The third part of the spreadsheet estimates of the value of the government's right to receive possible revenue-sharing payments and its obligation to make possible guarantee payments. This part generates the values of revenue guarantees shown in Table 4. A simple way to estimate these values would be to compute the sum of expected payments discounted at an estimate of the risk-free borrowing rate. Given the uncertainty inherent in estimates of future rates of growth and volatility, this simple approach would not be unreasonable. But it would tend to undervalue guarantees and overvalue revenue-sharing arrangements and make the concessions seem less costly and risky to the government than they really are. The reason is that revenue guarantees are more likely to be triggered when the economy is doing poorly and revenue-sharing payments when it is doing well. Rights and obligations that have these characteristics should have values that differ from the sum of expected payments discounted at the risk-free rate. In particular, rights to payments that are usually received when the economy is doing badly are worth more than rights to payments that are usually received when it is doing well. This, at any rate, is the idea underlying standard models of the price of risk.

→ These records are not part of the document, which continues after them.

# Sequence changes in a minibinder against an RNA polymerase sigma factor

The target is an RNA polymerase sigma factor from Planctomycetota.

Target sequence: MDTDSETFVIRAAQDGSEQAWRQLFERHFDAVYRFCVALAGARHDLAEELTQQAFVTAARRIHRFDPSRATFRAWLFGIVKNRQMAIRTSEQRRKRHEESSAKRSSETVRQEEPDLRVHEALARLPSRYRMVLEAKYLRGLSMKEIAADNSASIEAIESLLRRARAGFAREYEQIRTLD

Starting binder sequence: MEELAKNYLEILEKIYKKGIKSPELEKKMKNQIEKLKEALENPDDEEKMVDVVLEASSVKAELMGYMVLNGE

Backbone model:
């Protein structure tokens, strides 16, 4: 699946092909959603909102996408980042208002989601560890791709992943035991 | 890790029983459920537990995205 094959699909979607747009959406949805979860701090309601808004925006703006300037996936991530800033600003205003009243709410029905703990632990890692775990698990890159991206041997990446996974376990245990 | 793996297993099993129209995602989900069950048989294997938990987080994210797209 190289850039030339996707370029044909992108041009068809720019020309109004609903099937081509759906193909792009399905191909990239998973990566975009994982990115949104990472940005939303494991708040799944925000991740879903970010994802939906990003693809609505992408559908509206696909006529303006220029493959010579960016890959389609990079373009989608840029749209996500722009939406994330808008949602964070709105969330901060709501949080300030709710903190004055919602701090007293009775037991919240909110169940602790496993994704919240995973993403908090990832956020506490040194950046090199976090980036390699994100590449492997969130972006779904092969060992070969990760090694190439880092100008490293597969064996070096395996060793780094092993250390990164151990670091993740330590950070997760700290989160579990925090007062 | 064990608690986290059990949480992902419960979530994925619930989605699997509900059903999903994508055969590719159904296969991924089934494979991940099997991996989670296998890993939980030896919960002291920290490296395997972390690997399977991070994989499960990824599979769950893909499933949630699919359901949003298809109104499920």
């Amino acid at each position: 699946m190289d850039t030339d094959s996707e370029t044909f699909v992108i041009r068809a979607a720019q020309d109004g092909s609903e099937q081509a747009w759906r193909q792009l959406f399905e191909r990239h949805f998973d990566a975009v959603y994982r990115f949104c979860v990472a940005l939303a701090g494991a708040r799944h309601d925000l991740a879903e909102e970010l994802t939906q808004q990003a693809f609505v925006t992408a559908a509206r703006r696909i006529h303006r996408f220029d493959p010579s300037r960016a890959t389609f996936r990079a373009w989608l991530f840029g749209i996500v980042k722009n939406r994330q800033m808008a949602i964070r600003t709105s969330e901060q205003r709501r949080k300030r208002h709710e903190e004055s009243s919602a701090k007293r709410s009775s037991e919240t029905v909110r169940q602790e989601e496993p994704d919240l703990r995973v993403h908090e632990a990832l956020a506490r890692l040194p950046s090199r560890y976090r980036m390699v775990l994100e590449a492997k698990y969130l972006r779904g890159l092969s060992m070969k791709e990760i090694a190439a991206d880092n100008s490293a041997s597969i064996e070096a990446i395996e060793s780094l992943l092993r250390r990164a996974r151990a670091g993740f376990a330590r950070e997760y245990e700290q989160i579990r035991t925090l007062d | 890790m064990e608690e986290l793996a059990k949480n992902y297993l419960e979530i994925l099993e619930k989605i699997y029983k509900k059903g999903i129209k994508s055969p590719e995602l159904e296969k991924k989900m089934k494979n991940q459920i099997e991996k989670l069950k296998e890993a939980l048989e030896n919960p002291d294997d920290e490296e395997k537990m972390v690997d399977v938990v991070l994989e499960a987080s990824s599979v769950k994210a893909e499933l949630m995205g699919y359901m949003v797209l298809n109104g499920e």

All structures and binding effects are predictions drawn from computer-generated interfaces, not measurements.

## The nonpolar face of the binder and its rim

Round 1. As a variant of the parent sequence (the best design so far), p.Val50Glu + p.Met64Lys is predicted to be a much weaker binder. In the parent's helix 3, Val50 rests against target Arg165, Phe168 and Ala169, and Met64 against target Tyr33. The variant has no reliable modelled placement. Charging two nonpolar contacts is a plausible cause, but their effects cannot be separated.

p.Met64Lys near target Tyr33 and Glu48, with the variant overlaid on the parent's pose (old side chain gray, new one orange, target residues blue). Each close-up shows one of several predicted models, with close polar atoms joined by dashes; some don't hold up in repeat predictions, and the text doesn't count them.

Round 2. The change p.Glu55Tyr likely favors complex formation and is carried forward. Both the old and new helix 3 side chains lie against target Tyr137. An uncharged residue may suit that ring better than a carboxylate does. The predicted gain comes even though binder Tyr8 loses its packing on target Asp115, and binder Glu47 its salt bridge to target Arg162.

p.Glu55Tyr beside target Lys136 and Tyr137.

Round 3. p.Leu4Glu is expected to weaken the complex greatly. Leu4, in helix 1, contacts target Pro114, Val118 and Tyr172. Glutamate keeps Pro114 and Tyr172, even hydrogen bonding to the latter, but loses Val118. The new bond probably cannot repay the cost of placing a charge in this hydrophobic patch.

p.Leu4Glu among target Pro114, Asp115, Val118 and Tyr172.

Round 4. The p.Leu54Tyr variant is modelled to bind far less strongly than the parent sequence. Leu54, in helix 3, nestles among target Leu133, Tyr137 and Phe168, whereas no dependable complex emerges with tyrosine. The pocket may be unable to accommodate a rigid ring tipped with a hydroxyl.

The spreadsheet model uses the capital-asset pricing model to price the risk of revenue guarantees and revenue-sharing arrangements. In particular, it uses a rough estimate of a parameter closely related to the CAPM beta of security valuation. That parameter is used to generate projections of risk-adjusted revenue. Those projections then generate estimates of risk-adjusted expected payments, or certainty equivalents. The certainty equivalents are then discounted at the risk-free rate to get present values.